• _What the task asks_
Where does the string "arginine" appear in the listing below? Copy every line where it does.

• _Data for the task_
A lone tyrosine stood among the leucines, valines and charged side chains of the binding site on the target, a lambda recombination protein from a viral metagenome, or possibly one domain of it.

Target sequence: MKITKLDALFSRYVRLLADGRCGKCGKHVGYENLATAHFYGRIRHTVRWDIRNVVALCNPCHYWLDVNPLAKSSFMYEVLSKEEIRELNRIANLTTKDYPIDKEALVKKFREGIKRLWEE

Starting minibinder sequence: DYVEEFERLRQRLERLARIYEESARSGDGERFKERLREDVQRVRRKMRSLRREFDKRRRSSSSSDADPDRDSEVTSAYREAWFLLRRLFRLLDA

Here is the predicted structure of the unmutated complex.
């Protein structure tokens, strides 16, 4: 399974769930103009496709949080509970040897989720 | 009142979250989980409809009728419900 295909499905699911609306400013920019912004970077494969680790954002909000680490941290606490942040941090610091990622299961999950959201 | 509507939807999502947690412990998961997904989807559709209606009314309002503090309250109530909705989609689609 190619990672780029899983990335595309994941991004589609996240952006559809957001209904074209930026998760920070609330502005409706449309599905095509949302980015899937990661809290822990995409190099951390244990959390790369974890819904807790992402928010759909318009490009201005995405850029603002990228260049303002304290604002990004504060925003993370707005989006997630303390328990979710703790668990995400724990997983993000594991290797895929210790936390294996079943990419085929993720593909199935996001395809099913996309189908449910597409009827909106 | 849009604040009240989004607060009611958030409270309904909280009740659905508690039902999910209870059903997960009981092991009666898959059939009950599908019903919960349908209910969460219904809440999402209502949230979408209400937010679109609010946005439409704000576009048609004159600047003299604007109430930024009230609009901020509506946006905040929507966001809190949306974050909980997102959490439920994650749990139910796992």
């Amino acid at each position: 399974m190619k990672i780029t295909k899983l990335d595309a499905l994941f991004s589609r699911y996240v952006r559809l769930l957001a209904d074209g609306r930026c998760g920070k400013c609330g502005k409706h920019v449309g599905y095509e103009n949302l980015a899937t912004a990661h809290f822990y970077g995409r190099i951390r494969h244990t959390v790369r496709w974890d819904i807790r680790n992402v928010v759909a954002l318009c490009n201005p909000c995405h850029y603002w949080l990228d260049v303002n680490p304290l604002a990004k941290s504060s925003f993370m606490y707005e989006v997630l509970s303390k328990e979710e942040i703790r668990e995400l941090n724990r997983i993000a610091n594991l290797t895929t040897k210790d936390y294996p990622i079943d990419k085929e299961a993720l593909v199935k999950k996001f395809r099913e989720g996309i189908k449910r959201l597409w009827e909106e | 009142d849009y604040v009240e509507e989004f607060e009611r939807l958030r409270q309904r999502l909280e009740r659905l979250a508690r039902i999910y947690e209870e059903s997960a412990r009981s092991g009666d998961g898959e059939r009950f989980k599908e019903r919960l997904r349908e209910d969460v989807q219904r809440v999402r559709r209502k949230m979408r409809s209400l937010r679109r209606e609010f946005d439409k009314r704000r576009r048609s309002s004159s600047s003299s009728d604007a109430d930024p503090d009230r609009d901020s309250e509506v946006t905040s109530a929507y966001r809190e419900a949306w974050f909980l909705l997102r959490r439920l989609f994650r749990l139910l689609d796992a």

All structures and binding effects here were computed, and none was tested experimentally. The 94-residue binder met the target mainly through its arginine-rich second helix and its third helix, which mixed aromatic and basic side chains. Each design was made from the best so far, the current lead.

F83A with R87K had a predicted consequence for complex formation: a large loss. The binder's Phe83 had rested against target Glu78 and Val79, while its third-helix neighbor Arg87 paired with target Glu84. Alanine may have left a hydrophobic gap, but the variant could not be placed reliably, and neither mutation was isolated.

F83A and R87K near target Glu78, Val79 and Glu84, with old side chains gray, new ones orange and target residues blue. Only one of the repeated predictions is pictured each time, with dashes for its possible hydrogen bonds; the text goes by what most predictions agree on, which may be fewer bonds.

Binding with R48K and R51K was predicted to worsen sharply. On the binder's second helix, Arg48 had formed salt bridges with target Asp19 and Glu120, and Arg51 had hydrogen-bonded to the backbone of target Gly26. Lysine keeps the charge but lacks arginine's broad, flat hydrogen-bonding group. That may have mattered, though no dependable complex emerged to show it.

• _Written response_
All structures and binding effects here were computed, and none was tested experimentally. The 94-residue binder met the target mainly through its arginine-rich second helix and its third helix, which mixed aromatic and basic side chains. Each design was made from the best so far, the current lead.
Binding with R48K and R51K was predicted to worsen sharply. On the binder's second helix, Arg48 had formed salt bridges with target Asp19 and Glu120, and Arg51 had hydrogen-bonded to the backbone of target Gly26. Lysine keeps the charge but lacks arginine's broad, flat hydrogen-bonding group. That may have mattered, though no dependable complex emerged to show it.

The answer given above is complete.